A questão que aflora é uma só: quem de fato ‘fala’ em nome da sociedade? Assange com suas 265 milhões de palavras ou aqueles que, unificados sobre interesses corporativos e/ou geopolíticos operam na sua satanização mundial? A pesquisadora Cleofe Sequeira (in ‘Jornalismo investigativo’) relativiza o papel do jornalismo investigativo, mas ainda crê em seu poder de ‘guardião da sociedade’, desde que as ‘instituições oficiais’ funcionem a contento.


O WikiLeaks pulverizou esse mito e, paradoxalmente, associado às empresas tradicionais de mídia, escolhidas a dedo, realizou até aqui o maior vazamento de informações supostamente confidenciais, ditadas pela geopolítica americana ao redor do planeta. As informações foram veiculadas nos principais jornais do mundo, a saber: The New York Times, dos Estados Unidos, El País, da Espanha, Le Monde, da França, The Guardian, da Inglaterra, e o semanário Der Spiegel, da Alemanha.


É do jornalista Janio de Freitas, uma das poucas vozes a condenar a tentativa de criminalização de Assange e sua WikiLeaks, uma análise fundamental:




‘É de liberdade de informação que se trata. É do direito dos cidadãos de saber o que seus governos dizem e fazem sorrateiramente, no jogo em que as peças são as comunidades nacionais. É de jornalismo que se trata’.


O editorial do The Guardian completa o raciocínio de Freitas:




‘O principal crime de que WikiLeaks poderia ser acusado é o crime de ter declarado a verdade à cara do poder. O que está em jogo é nada menos que a liberdade da Internet. Tudo mais é pirotecnia para distrair a atenção da batalha real que se combate hoje’.

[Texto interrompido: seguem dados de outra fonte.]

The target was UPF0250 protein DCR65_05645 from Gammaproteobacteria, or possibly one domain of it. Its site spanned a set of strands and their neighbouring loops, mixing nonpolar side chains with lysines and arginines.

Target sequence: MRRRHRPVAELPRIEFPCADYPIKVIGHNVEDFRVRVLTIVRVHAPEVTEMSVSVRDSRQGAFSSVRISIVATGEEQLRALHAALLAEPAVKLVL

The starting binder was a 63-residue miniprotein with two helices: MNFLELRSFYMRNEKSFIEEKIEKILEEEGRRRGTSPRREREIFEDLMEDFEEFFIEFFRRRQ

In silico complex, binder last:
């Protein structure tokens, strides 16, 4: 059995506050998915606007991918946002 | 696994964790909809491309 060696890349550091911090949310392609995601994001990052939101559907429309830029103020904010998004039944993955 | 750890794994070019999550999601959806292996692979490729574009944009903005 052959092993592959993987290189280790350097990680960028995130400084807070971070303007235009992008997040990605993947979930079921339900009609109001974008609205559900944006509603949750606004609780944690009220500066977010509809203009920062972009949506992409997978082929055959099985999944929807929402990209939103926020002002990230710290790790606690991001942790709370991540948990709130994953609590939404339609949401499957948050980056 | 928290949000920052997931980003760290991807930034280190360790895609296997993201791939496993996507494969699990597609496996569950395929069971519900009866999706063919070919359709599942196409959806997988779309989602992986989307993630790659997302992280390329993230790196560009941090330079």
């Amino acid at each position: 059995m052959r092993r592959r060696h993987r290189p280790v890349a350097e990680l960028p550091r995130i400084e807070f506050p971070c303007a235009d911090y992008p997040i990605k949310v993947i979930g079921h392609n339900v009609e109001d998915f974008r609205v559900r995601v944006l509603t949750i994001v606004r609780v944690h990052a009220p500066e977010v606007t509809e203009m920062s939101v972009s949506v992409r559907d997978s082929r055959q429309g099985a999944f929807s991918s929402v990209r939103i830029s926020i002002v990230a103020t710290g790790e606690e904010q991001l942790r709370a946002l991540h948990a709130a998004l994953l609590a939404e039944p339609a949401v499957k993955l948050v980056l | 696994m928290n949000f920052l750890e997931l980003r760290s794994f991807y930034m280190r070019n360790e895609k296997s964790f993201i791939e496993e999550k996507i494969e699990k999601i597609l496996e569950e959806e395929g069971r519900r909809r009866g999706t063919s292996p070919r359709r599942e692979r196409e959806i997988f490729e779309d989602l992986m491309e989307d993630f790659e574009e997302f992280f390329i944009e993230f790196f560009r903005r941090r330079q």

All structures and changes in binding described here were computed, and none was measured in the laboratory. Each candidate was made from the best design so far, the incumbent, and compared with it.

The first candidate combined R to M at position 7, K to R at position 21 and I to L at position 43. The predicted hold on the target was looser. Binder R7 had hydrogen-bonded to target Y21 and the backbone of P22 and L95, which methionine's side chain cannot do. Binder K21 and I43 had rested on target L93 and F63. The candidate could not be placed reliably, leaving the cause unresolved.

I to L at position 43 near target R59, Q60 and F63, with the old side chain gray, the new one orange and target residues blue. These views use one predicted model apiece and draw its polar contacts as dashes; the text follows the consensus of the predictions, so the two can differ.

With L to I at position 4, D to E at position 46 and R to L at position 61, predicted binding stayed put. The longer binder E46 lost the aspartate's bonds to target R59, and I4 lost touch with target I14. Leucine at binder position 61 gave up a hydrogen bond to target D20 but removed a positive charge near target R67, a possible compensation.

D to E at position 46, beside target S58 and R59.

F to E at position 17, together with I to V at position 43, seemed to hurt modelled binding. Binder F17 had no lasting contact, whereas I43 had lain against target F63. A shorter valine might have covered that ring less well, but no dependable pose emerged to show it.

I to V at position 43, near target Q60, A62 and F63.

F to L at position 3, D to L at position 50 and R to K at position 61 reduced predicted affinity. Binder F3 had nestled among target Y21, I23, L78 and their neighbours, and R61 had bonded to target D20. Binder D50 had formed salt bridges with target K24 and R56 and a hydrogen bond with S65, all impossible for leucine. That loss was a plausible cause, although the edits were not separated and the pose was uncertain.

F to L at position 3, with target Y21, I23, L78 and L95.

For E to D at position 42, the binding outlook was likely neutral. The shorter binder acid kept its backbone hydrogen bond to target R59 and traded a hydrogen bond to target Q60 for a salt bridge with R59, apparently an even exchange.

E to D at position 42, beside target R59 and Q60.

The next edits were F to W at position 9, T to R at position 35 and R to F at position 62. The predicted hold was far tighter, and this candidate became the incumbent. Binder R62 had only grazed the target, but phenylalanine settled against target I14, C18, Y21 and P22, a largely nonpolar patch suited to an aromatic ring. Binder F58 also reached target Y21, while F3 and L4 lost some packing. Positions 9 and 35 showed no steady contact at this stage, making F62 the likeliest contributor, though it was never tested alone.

A despeito das segundas ou terceiras intenções do site e seu fundador, que jura praticar um tipo de ‘jornalismo científico’ (que ‘permite ler uma história nas notícias, a seguir clicar online para ver o documento original em que é baseada’), o acontecimento mundial, político-midiático detonado por Assange e seus colaboradores deve deixar marcas profundas na forma de fazer jornalismo, na era da sociedade da informação e do conhecimento.


Direito fundamental


O que fica patente, num breve olhar sobre a imprensa tradicional, nas diferentes mídias no caso brasileiro, é uma estranha e indiferente apatia. O jornalista Washington Araújo, em artigo recente no Observatório da Imprensa (‘O furo e a ética do coletivo‘) supôs que se o centro político da crise fosse Brasília, e não Washington, a reação teria sido diametralmente oposta – e barulhenta, com capas fartas e muito material editorializado. Talvez não tivesse suscitado, como de resto é o quadro atual, nenhuma atitude investigativa digna de registro. O rei ‘Midas’, apanhado em flagrante na falta de hábito de investigar seriamente o poder, se quedou nu – e passou a repercutir as acusações que desqualificam Julian Assange e sua WikiLeaks.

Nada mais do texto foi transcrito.